Keine fünf Minuten waren gespielt, ehe die Einheimischen bereits mit 1:0 in Front gingen. Im Anschluss an einen Cornerball von David Diaz traf der aufgerückte Lukas Baur mittels Kopfball. Aufgrund der zahlreichen Absenzen beorderte Engstringen-Trainer Paul Schärer seinen Captain und Stürmer zurück in die Innenverteidigung, was sich auszahlte. Engstringen blieb spielbestimmend, während die Gäste nur zu einzelnen Konterangriffen kamen. Engstringen verpasste es unter der Regie von Baur, bis zur Pause das Skore zu erhöhen.

Schlieren spielt harmlos

Auch nach dem Seitenwechsel änderte sich am Spielgeschehen nichts. Mit seiner Spielfreude liessen die Einheimischen die Abstiegssorgen vergessen und strebten den zweiten Treffer an. Bereits in der 48. Minute wurde das 2:0 Tatsache. Eine sehenswerte Kombination über die linke Angriffsseite schloss Philippe Theiler mit einem platzierten Flachschuss erfolgreich ab.

Nur neun Minuten später folgte bereits die Vorentscheidung in diesem hart umkämpften, aber einseitigen Derby. Diaz brachte einen Freistossball in die Mitte, wo erneut Baur mittels Kopfball traf. Schlieren gelang eine Viertelstunde vor Spielschluss durch Sabri Usta zwar noch der Ehrentreffer, doch zu mehr reichte es den harmlos aufspielenden Gästen nicht mehr.

Verwandelter Foulpenalty

Für den Schlusspunkt sorgte Joker Sebastian Luck, welcher mit seinem sicher verwandelten Foulpenalty für den 4:1-Endstand besorgt war. Schlieren-Trainer Beat Studer zeigte sich als fairer Verlierer, blieb aber nach diesem desolaten Auftritt seiner Mannschaft verständlicherweise wortkarg. «Der Engstringer Sieg ist hochverdient. Mehr will ich nicht sagen, ich bin bitter enttäuscht», so der Ex-Profi.

Zufriedener präsentierte sich Engstringen-Trainer Paul Schärer: «Mit einer guten Kollektivleistung haben wir den Gegner dominiert und auch spielerische Akzente gesetzt. Die Mannschaft bewies Moral und hat den Aufwärtstrend bestätigt, die jungen Spieler sind gereift, alle ziehen am gleichen Strick.»

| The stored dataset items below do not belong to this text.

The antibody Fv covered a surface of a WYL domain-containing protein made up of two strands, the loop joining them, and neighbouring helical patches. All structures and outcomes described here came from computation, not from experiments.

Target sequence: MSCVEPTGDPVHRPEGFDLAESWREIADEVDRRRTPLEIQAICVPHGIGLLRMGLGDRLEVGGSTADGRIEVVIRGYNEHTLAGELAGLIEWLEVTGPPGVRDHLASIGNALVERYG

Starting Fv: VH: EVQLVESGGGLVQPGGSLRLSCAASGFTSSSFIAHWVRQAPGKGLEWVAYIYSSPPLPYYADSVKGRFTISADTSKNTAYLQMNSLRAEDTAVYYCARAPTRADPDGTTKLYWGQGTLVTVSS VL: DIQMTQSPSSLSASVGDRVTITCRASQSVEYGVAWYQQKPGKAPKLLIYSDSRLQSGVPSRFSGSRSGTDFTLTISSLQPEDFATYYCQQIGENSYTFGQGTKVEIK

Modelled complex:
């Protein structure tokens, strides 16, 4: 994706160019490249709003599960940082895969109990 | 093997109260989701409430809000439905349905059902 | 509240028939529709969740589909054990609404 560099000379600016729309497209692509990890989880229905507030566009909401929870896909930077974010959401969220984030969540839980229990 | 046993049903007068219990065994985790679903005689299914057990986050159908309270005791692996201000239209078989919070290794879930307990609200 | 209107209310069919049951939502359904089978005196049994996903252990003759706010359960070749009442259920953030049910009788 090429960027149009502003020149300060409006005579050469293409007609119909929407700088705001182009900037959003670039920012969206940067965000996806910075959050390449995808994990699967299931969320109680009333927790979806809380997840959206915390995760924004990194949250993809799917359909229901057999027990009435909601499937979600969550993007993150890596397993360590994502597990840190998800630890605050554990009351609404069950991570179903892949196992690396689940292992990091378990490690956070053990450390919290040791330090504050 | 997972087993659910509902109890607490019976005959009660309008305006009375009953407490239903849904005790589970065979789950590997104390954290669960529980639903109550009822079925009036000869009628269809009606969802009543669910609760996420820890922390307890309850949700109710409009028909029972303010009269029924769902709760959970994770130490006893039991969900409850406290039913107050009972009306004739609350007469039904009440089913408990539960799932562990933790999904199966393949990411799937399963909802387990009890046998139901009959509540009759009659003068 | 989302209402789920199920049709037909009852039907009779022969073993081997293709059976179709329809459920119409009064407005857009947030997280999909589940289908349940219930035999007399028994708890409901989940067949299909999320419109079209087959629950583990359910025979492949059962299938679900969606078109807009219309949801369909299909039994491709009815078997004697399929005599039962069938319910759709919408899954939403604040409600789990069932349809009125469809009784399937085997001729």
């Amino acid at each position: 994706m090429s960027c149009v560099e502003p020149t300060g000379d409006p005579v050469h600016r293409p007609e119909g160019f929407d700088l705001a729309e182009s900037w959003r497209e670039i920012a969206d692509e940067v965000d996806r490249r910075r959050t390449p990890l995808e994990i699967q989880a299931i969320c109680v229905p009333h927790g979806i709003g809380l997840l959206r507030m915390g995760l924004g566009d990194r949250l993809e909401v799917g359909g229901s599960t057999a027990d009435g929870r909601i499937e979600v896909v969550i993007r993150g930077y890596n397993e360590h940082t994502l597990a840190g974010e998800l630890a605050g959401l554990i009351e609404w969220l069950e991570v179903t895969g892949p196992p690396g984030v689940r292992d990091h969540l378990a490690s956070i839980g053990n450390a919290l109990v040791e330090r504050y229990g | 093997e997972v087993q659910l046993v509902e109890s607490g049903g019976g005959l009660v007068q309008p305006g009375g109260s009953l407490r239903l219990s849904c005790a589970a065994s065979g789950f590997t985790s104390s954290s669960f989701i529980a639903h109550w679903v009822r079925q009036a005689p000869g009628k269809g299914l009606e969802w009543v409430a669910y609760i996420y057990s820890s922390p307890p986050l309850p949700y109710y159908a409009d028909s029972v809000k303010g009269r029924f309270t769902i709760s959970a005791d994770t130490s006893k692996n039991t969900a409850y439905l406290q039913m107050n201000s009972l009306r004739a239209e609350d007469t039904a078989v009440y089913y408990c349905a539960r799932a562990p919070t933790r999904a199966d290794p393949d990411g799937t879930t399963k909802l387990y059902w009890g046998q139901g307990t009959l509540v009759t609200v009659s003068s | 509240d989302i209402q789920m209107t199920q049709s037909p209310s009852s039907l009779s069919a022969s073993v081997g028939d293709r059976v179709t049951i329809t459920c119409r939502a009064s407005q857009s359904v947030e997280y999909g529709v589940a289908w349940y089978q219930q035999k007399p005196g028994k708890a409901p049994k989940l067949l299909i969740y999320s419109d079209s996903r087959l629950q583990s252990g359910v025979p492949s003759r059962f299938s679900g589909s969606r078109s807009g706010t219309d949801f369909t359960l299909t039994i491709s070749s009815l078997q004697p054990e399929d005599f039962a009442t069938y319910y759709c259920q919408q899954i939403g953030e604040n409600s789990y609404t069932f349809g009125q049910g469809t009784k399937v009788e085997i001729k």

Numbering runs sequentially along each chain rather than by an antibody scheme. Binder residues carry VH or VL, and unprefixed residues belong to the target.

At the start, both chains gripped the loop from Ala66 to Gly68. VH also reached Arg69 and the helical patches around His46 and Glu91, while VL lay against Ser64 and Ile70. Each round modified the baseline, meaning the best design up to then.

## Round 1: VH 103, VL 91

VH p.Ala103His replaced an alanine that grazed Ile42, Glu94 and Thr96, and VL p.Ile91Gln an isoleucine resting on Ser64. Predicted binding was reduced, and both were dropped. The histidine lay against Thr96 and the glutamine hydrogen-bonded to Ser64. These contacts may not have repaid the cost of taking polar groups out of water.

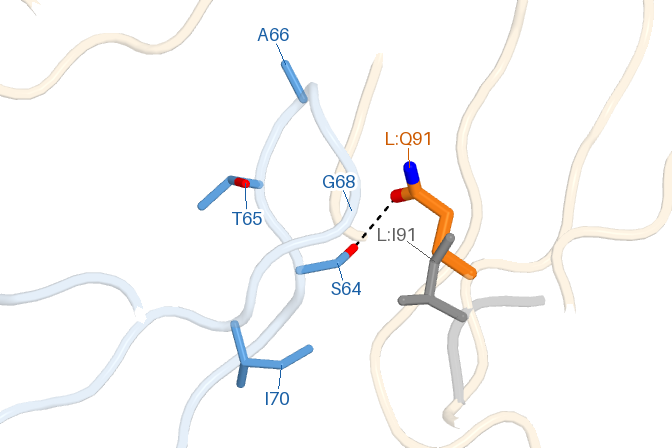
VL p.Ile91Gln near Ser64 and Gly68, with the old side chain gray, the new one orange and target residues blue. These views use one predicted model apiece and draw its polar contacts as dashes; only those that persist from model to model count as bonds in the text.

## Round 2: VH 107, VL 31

Mit diesem Sieg kletterte der FCE über den Strich und beendete die grossartige Serie der Schlieremer, auf die sich Trainer Studer noch in jeder ernüchternden Saison stützen konnte: Nach 15 Derbys ohne Niederlage (14 Siege) verlor der FCS wieder einen Vergleich mit einem Lokalrivalen. Das war vor rund drei Jahren letztmals der Fall gewesen, damals gabs ein 0:2 in Birmensdorf.